From S-matrices to the Thermodynamic Bethe Ansatz

TL;DR

This paper derives the Thermodynamic Bethe Ansatz equations from S-matrices for integrable models related to cosets of simple Lie algebras, confirming their consistency with expected high-temperature behavior and central charges.

Contribution

It provides a systematic derivation of TBA equations from S-matrices for a broad class of Lie algebra-based models, including cases with partial S-matrix knowledge.

Findings

Derived TBA systems match known Y-systems.

Confirmed correct UV asymptotics and central charges.
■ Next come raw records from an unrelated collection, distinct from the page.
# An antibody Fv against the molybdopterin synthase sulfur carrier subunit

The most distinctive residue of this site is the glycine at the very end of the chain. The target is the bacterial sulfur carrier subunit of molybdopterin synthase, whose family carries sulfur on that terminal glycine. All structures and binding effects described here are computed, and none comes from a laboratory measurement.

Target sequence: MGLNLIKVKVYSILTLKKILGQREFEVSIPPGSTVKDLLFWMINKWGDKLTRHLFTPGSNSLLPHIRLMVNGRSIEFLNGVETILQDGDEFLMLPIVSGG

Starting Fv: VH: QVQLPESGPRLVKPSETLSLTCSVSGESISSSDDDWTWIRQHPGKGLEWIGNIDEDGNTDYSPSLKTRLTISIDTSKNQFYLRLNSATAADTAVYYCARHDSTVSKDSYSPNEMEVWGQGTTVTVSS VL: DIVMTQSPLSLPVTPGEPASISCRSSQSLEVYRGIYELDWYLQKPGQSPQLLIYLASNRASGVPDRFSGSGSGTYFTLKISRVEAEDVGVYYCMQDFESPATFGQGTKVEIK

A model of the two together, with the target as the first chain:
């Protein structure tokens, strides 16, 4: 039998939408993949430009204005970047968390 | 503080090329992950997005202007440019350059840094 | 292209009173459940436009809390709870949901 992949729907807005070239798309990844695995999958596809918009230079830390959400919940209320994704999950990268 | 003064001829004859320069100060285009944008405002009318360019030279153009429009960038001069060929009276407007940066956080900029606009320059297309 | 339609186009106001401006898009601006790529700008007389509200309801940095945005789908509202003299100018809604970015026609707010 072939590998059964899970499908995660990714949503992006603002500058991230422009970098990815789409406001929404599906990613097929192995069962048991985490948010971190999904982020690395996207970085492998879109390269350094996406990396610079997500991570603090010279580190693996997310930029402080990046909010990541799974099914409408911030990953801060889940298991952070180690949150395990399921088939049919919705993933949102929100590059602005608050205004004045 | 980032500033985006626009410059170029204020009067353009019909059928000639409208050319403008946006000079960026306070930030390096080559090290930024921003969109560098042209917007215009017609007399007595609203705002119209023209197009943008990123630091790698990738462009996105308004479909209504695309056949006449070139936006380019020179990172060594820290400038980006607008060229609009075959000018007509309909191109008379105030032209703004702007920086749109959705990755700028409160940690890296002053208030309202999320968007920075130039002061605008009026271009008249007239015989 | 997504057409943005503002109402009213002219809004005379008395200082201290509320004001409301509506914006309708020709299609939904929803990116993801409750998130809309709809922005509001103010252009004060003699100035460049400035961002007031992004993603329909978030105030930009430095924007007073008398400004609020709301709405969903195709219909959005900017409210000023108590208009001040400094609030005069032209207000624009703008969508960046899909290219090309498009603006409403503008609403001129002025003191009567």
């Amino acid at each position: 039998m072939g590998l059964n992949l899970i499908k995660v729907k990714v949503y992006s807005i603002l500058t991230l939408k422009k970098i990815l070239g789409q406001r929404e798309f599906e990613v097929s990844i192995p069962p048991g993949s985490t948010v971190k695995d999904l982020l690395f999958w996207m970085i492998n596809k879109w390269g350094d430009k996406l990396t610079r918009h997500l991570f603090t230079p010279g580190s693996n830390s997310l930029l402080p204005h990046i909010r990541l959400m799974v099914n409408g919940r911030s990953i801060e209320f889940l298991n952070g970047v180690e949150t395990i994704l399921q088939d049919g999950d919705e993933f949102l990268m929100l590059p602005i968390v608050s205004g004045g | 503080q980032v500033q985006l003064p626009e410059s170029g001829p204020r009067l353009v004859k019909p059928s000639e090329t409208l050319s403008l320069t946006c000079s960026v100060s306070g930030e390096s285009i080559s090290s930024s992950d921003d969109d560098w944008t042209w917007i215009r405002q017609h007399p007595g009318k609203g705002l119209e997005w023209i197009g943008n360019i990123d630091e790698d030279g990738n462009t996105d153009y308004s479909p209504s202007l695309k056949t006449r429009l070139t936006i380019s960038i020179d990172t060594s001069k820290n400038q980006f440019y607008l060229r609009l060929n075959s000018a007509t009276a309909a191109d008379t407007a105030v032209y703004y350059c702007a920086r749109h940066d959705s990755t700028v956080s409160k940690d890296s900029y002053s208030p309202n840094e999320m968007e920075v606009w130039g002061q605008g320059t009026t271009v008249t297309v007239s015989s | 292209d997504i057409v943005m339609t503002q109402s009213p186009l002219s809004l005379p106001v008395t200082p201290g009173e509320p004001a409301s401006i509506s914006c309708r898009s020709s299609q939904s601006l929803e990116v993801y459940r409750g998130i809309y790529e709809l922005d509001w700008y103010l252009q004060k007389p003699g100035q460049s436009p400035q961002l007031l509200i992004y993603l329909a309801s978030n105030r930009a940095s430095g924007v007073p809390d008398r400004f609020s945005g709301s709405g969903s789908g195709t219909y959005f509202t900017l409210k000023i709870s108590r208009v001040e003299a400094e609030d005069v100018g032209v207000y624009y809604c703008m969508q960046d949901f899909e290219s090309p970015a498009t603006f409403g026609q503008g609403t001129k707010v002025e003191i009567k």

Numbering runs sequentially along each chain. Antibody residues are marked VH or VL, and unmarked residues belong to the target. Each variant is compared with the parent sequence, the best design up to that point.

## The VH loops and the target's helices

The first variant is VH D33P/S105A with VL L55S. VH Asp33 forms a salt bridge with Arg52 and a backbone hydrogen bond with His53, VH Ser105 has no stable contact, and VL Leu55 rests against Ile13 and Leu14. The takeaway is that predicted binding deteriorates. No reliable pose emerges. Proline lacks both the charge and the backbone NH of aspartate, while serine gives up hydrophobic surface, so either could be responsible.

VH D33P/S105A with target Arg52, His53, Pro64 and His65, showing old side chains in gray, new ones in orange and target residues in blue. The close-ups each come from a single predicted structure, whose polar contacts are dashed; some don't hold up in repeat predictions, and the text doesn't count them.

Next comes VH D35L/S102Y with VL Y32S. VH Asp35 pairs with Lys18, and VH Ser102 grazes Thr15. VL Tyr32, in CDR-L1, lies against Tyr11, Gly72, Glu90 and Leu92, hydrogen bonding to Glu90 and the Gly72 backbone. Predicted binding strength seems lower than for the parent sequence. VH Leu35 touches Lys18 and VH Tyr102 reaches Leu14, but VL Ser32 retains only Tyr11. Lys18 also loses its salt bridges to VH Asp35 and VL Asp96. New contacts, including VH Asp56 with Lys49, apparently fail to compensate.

Extended results to B,D Lie algebra cases with assumptions.

Abstract

We derive the TBA system of equations from the S-matrix describing integrable massive perturbation of the coset $G_l \times G_m / G_{l+m}$ by the field $(1,1,adj)$ for all the infinite series of the simple Lie algebras $G=A,B,C,D$. In the cases A,C, where the full S-matrices are known, the derivation is exact, while B,D cases dictate some natural assumption about the form of the crossing- -unitarizing prefactor for any two fundam. reps of the algebras. In all the cases the derived systems are transformed to the corresponding functional Y-system and shown to have the correct high temperature (UV) asymptotic in the ground state, reproducing the correct central charge of the coset. Some specific particular cases of the considered S-matrices are discussed.